Diary of Charles Francis Adams, volume 1

103 5. V:45. CFA

1824-04-05

5. V:45. CFA
5. V:45.

Prayers, recitation, Enfield, Spanish, no afternoon exercise, pleasant day, ride to Waltham with Tudor, evening at Sheafe’s, Cards and Claret.

6. V:30. CFA

1824-04-06

6. V:30. CFA
6. V:30.

Prayers, recitation, Enfield, Homer, Lecture, Mr. Farrar, evening quiet at home.

7. V:30. CFA

1824-04-07

7. V:30. CFA
7. V:30.

Prayers, recitation, Enfield, Spanish, Homer, Lecture, Mr. Farrar, evening visitors, Rundlet,1 Richardson.

1.

Edward Rundlet, of Portsmouth, N.H., a junior ( Harvard Annual Cat., 1823).

8. V:30. CFA

1824-04-08

8. V:30. CFA
8. V:30.

Prayers, recitation, Enfield, A Forensic, Homer, evening at home, noise at Sheafe’s.

9. VI. CFA

1824-04-09

9. VI. CFA
9. VI.

Prayers, recitation, Enfield, Spanish, Declamation, Lecture, Mr. Farrar, evening, company drill,1 Lyceum Club.

1.

Harvard’s famous Washington Corps. See entry for 17 June, and note, below.

10. VII. CFA

1824-04-10

10. VII. CFA
10. VII.

Missed Prayers and recitation, morning occupied at home, afternoon to Boston with Tudor, evening at his room.

11. VII. CFA

1824-04-11

11. VII. CFA
11. VII.

Missed Prayers, Chapel, Mr. Frothingham.1 Quiet at home, Roscoe’s life of Leo the Tenth.2 Evening at Wheatland’s.

1.

Rev.
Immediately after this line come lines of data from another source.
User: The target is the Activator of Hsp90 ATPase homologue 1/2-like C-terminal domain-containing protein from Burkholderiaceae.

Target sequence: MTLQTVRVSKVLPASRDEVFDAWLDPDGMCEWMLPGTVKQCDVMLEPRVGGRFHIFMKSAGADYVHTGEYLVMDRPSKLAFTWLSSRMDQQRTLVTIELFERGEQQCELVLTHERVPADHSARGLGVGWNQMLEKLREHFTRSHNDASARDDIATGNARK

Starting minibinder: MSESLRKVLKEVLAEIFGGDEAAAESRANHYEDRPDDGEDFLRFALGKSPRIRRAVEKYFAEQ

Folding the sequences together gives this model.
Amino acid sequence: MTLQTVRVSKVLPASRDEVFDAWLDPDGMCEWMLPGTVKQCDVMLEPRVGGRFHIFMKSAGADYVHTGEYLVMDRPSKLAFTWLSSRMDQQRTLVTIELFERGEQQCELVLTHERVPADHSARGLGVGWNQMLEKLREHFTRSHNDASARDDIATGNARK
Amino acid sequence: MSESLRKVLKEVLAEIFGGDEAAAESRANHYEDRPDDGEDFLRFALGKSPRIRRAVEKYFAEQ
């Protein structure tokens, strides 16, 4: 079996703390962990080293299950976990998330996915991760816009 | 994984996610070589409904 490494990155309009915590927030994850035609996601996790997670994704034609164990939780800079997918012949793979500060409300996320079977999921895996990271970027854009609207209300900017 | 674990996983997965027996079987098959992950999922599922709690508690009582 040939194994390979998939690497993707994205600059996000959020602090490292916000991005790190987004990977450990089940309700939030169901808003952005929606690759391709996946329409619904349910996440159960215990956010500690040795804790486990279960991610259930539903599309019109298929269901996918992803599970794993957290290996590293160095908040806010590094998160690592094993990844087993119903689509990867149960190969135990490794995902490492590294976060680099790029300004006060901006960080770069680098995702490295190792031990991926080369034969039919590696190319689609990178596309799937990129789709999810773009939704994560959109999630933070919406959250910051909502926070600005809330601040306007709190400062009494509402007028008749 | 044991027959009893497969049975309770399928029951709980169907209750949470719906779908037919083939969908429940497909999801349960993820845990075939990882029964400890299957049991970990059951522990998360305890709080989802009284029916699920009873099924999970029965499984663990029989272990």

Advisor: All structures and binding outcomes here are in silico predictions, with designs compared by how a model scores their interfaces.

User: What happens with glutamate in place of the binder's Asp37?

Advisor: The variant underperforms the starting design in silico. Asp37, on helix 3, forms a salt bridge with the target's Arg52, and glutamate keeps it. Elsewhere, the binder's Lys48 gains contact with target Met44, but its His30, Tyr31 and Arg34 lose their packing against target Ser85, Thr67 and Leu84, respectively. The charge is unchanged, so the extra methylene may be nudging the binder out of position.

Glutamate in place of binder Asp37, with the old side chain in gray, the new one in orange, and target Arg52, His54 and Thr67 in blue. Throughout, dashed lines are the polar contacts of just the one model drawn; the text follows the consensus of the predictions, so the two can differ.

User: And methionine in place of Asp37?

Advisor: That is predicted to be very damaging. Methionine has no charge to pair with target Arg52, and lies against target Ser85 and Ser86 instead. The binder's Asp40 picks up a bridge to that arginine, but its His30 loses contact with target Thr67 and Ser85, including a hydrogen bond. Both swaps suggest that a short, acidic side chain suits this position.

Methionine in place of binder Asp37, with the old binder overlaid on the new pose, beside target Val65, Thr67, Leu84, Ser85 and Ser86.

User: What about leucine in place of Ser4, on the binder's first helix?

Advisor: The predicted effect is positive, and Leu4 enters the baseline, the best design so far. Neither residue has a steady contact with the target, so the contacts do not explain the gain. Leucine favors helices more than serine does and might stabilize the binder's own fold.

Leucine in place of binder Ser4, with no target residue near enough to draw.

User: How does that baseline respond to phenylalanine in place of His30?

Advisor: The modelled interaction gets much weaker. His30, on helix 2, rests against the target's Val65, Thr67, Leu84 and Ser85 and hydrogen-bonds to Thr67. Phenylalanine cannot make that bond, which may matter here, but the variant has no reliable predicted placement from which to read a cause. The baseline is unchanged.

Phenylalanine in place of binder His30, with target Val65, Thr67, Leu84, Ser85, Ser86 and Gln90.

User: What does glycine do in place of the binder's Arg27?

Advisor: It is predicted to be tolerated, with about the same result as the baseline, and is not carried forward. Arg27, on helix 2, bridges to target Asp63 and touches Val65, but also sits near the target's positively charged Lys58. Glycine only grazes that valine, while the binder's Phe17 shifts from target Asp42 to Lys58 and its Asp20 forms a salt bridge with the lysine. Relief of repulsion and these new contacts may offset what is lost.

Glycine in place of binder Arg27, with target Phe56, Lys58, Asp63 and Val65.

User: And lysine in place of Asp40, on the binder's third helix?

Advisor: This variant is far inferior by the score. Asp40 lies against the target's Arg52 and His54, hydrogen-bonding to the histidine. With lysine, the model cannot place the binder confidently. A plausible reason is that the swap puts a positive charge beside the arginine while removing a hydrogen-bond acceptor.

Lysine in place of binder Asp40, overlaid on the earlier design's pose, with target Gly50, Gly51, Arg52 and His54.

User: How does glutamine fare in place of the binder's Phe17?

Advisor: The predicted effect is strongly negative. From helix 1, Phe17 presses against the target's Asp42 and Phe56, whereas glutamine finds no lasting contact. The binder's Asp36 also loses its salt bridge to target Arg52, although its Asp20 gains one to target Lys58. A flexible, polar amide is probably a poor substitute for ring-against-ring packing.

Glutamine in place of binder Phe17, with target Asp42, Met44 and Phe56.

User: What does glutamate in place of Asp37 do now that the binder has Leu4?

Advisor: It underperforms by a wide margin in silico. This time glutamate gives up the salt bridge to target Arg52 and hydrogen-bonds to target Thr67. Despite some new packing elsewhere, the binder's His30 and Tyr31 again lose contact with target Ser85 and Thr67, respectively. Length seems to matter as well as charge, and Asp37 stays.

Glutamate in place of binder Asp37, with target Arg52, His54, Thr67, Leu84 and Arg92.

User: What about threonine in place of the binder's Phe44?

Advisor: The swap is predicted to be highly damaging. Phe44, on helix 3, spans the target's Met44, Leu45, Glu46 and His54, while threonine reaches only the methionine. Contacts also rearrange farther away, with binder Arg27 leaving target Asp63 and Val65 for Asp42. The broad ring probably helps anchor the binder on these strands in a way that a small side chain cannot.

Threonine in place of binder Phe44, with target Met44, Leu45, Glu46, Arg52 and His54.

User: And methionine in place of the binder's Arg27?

Nathaniel Langdon Frothingham, Harvard 1811, was minister of the First Church on Chauncey Place, Boston, and an overseer of the college from 1819 to 1850. His wife was the former Ann Gorham Brooks (1797–1863), who was the sister of CFA’s future wife. See Adams Genealogy.

2.

JQA’s copy of William Roscoe, The Life and Pontificate of Leo the Tenth, 4 vols., Phila., 1805, is in the Stone Library.

12. VI:15. CFA

1824-04-12

12. VI:15. CFA
12. VI:15.

Missed Prayers, recitation, felt unwell, omitted Spanish exercise, 104Tacitus, Lecture, Mr. Farrar, evening, club meeting, Knights Square Table.1

1.

The Society of the Knights of the Order of the Square Table was the first Northern festive club at Harvard. (For sectional rivalry within the clubs, see 13 June, below.) Its predecessor was probably the Knights of the Order of the Pudding Stick, whose history is lost to us, there being only a fragmentary record remaining in the Harvard Archives. Little is known of the Knights of the Square Table during CFA’s stay at Harvard, for its own records are missing (see entry for 22 Oct., below) and mention of the club in the faculty records appears mostly earlier or later than CFA’s time, chiefly because the faculty took cognizance of a club only when its members presented disciplinary problems. For scattered references to the Knights’ activities, see Records of the College Faculty, volumes 10–11 (1814–1840), Harvard Archives, and also some pamphlets under the club titles, housed in the Archives. Subsequently the Knights of the Square Table merged with the more famous Porcellian Club.